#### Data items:
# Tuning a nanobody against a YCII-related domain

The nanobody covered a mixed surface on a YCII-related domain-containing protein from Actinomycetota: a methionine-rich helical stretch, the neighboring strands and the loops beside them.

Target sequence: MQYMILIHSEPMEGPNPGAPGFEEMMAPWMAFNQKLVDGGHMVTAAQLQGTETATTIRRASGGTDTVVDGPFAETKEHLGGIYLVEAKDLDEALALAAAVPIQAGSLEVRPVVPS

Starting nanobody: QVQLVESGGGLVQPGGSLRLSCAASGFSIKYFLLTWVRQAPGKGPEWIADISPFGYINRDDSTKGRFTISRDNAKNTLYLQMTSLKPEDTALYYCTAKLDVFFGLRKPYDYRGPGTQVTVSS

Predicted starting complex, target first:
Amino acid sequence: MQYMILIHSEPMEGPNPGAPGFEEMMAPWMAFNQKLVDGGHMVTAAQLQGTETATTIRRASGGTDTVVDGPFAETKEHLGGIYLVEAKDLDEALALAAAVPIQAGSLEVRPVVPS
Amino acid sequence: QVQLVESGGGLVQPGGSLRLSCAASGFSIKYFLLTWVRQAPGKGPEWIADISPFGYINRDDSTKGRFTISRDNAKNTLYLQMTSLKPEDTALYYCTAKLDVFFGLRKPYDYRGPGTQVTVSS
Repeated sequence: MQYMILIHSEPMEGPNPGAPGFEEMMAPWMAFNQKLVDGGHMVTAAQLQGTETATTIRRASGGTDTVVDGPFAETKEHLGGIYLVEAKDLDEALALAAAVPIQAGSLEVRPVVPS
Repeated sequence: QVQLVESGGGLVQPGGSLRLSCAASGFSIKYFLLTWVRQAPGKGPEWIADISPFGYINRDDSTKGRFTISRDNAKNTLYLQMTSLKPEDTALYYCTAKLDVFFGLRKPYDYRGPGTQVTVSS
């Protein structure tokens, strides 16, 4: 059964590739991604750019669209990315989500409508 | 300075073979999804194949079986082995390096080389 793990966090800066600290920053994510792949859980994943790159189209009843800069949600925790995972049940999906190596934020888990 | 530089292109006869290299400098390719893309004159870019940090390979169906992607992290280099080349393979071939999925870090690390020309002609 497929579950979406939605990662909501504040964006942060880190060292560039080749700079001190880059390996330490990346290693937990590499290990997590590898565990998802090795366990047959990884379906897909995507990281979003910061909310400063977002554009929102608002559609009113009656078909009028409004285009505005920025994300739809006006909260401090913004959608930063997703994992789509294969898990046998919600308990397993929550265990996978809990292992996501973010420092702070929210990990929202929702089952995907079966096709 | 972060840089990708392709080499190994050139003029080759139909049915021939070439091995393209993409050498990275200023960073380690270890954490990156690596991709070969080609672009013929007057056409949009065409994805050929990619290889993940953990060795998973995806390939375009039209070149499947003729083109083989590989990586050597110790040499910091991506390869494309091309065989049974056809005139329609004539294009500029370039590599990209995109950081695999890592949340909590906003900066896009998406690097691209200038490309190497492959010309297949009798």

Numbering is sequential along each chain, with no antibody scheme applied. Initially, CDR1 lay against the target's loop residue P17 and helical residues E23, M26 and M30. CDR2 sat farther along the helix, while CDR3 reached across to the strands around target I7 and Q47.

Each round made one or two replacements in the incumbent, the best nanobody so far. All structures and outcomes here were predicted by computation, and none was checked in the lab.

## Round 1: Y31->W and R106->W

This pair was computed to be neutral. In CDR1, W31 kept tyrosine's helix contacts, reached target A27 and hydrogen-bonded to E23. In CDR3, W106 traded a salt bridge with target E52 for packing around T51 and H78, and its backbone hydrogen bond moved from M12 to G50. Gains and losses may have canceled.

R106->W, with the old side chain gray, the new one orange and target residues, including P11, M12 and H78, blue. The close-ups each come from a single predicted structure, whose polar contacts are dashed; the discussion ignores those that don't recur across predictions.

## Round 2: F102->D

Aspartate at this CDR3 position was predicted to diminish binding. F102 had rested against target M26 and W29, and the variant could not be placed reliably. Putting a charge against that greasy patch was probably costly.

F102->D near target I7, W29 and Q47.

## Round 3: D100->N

#### REQUIRED ACTION:
Repeat all the records. Match each line exactly.

#### RESPONSE FOR THIS EXERCISE:
# Tuning a nanobody against a YCII-related domain

The nanobody covered a mixed surface on a YCII-related domain-containing protein from Actinomycetota: a methionine-rich helical stretch, the neighboring strands and the loops beside them.

Target sequence: MQYMILIHSEPMEGPNPGAPGFEEMMAPWMAFNQKLVDGGHMVTAAQLQGTETATTIRRASGGTDTVVDGPFAETKEHLGGIYLVEAKDLDEALALAAAVPIQAGSLEVRPVVPS

Starting nanobody: QVQLVESGGGLVQPGGSLRLSCAASGFSIKYFLLTWVRQAPGKGPEWIADISPFGYINRDDSTKGRFTISRDNAKNTLYLQMTSLKPEDTALYYCTAKLDVFFGLRKPYDYRGPGTQVTVSS

Predicted starting complex, target first:
Amino acid sequence: MQYMILIHSEPMEGPNPGAPGFEEMMAPWMAFNQKLVDGGHMVTAAQLQGTETATTIRRASGGTDTVVDGPFAETKEHLGGIYLVEAKDLDEALALAAAVPIQAGSLEVRPVVPS
Amino acid sequence: QVQLVESGGGLVQPGGSLRLSCAASGFSIKYFLLTWVRQAPGKGPEWIADISPFGYINRDDSTKGRFTISRDNAKNTLYLQMTSLKPEDTALYYCTAKLDVFFGLRKPYDYRGPGTQVTVSS
Repeated sequence: MQYMILIHSEPMEGPNPGAPGFEEMMAPWMAFNQKLVDGGHMVTAAQLQGTETATTIRRASGGTDTVVDGPFAETKEHLGGIYLVEAKDLDEALALAAAVPIQAGSLEVRPVVPS
Repeated sequence: QVQLVESGGGLVQPGGSLRLSCAASGFSIKYFLLTWVRQAPGKGPEWIADISPFGYINRDDSTKGRFTISRDNAKNTLYLQMTSLKPEDTALYYCTAKLDVFFGLRKPYDYRGPGTQVTVSS
């Protein structure tokens, strides 16, 4: 059964590739991604750019669209990315989500409508 | 300075073979999804194949079986082995390096080389 793990966090800066600290920053994510792949859980994943790159189209009843800069949600925790995972049940999906190596934020888990 | 530089292109006869290299400098390719893309004159870019940090390979169906992607992290280099080349393979071939999925870090690390020309002609 497929579950979406939605990662909501504040964006942060880190060292560039080749700079001190880059390996330490990346290693937990590499290990997590590898565990998802090795366990047959990884379906897909995507990281979003910061909310400063977002554009929102608002559609009113009656078909009028409004285009505005920025994300739809006006909260401090913004959608930063997703994992789509294969898990046998919600308990397993929550265990996978809990292992996501973010420092702070929210990990929202929702089952995907079966096709 | 972060840089990708392709080499190994050139003029080759139909049915021939070439091995393209993409050498990275200023960073380690270890954490990156690596991709070969080609672009013929007057056409949009065409994805050929990619290889993940953990060795998973995806390939375009039209070149499947003729083109083989590989990586050597110790040499910091991506390869494309091309065989049974056809005139329609004539294009500029370039590599990209995109950081695999890592949340909590906003900066896009998406690097691209200038490309190497492959010309297949009798």

Numbering is sequential along each chain, with no antibody scheme applied. Initially, CDR1 lay against the target's loop residue P17 and helical residues E23, M26 and M30. CDR2 sat farther along the helix, while CDR3 reached across to the strands around target I7 and Q47.

Each round made one or two replacements in the incumbent, the best nanobody so far. All structures and outcomes here were predicted by computation, and none was checked in the lab.

## Round 1: Y31->W and R106->W

This pair was computed to be neutral. In CDR1, W31 kept tyrosine's helix contacts, reached target A27 and hydrogen-bonded to E23. In CDR3, W106 traded a salt bridge with target E52 for packing around T51 and H78, and its backbone hydrogen bond moved from M12 to G50. Gains and losses may have canceled.

R106->W, with the old side chain gray, the new one orange and target residues, including P11, M12 and H78, blue. The close-ups each come from a single predicted structure, whose polar contacts are dashed; the discussion ignores those that don't recur across predictions.

## Round 2: F102->D

Aspartate at this CDR3 position was predicted to diminish binding. F102 had rested against target M26 and W29, and the variant could not be placed reliably. Putting a charge against that greasy patch was probably costly.

F102->D near target I7, W29 and Q47.

## Round 3: D100->N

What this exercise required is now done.